What you are asked to do: From the line containing "H39R beside target Y109." onward, every line of the entries is to be set down exactly, the last line included.
※ ※ ※
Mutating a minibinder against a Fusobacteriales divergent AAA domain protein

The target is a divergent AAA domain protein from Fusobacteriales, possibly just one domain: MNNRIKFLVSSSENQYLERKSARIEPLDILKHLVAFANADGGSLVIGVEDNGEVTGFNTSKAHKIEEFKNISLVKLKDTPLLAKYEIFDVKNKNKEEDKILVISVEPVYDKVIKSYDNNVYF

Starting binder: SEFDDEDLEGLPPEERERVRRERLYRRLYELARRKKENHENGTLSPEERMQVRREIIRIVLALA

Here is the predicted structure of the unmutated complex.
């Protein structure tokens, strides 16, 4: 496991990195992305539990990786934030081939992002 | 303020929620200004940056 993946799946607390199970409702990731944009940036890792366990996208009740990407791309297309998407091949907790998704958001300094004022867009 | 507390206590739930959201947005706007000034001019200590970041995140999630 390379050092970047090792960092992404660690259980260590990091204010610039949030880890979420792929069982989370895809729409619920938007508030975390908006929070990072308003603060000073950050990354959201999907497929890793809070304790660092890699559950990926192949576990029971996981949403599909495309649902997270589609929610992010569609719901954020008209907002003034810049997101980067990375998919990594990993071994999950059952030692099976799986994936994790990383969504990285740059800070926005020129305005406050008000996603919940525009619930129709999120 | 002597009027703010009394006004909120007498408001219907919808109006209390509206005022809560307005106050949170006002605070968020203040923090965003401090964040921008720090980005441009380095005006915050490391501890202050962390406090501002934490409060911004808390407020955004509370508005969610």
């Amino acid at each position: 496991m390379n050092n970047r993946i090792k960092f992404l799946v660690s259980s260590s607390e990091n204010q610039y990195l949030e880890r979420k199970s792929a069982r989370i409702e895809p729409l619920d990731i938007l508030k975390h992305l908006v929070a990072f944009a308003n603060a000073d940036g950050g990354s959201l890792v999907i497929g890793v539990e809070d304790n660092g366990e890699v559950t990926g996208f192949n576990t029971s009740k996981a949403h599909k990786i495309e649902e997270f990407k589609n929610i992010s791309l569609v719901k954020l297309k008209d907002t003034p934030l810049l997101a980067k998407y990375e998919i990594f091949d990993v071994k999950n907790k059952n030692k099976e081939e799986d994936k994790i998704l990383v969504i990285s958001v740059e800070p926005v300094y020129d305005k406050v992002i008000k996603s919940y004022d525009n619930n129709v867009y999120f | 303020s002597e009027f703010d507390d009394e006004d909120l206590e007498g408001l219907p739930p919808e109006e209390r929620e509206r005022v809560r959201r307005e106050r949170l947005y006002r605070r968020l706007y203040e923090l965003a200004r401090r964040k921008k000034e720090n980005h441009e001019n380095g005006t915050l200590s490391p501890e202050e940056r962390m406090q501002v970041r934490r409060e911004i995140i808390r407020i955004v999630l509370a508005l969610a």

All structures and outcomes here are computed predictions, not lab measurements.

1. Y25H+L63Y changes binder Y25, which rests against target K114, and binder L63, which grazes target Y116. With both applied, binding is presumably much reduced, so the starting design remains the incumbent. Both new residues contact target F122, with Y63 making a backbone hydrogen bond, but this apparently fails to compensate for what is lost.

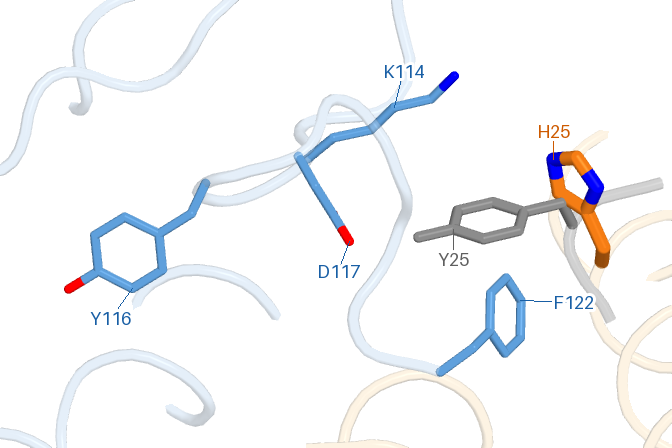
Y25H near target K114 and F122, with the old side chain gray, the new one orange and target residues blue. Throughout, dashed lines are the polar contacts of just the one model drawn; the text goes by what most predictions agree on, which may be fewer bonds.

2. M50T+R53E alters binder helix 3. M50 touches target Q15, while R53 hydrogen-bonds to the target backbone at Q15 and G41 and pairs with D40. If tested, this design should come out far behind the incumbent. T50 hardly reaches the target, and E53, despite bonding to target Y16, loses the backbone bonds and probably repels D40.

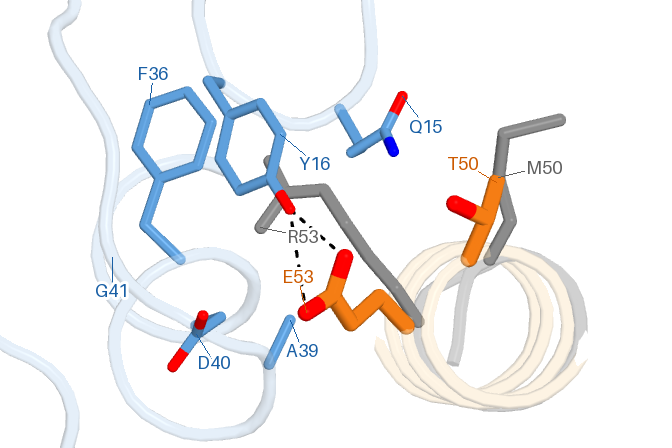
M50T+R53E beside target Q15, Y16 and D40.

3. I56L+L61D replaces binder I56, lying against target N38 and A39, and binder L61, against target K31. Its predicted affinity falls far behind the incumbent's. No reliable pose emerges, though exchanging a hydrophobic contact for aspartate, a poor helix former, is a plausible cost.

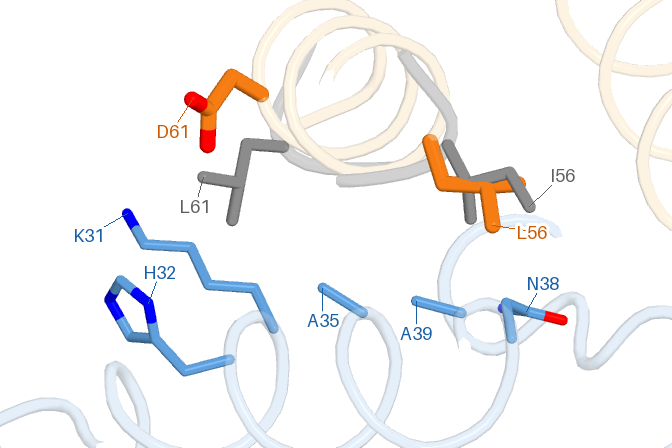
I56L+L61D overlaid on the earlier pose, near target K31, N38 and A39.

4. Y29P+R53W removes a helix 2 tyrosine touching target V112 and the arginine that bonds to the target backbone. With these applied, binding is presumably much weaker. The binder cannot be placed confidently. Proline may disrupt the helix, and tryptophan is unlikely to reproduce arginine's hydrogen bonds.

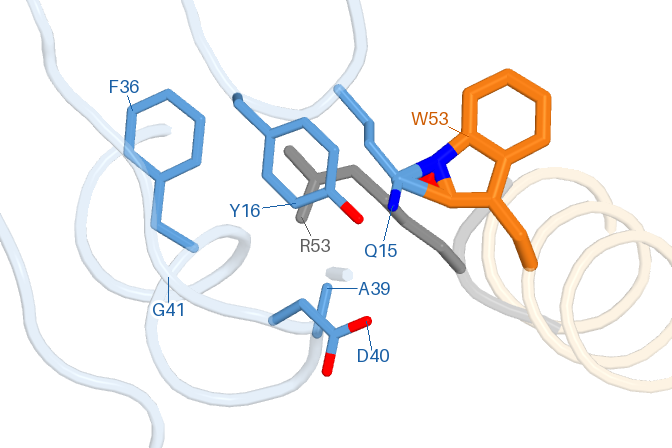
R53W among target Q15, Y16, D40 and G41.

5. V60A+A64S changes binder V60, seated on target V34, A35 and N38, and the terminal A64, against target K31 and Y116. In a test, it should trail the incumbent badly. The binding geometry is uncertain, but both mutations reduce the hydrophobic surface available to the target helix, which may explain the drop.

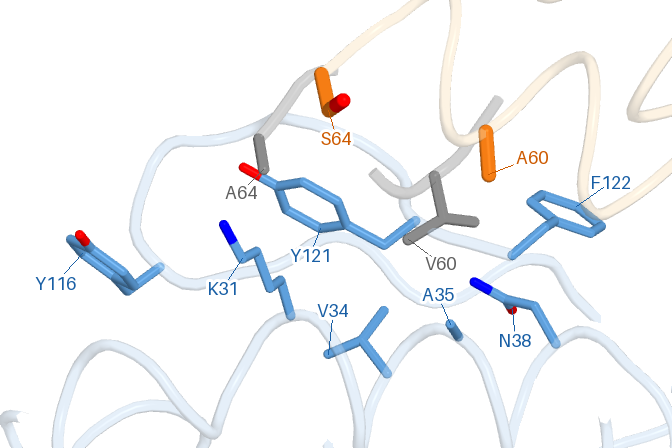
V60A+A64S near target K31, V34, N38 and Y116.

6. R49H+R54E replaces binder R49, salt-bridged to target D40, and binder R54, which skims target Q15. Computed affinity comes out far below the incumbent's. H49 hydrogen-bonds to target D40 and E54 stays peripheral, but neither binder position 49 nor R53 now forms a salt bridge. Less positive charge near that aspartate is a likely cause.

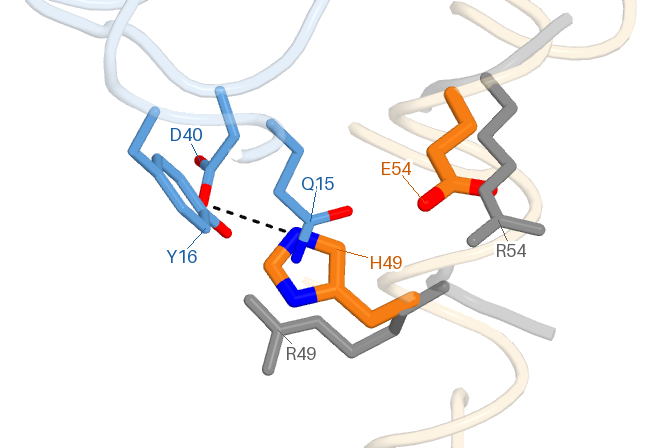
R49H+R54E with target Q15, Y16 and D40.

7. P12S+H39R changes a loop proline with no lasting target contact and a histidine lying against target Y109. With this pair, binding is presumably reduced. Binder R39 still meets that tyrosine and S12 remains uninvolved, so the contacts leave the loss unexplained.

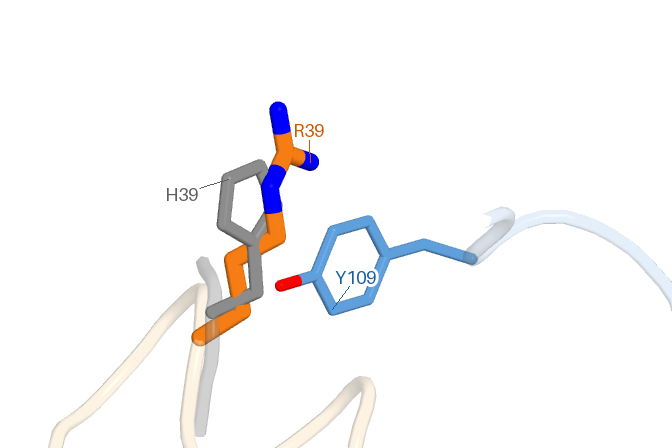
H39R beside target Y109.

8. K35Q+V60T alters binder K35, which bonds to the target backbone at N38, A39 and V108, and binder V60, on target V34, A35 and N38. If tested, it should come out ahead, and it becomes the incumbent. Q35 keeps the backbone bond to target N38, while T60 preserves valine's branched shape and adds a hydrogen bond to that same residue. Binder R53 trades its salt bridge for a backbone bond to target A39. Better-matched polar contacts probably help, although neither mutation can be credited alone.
※ ※ ※
Solution:
H39R beside target Y109.

8. K35Q+V60T alters binder K35, which bonds to the target backbone at N38, A39 and V108, and binder V60, on target V34, A35 and N38. If tested, it should come out ahead, and it becomes the incumbent. Q35 keeps the backbone bond to target N38, while T60 preserves valine's branched shape and adds a hydrogen bond to that same residue. Binder R53 trades its salt bridge for a backbone bond to target A39. Better-matched polar contacts probably help, although neither mutation can be credited alone.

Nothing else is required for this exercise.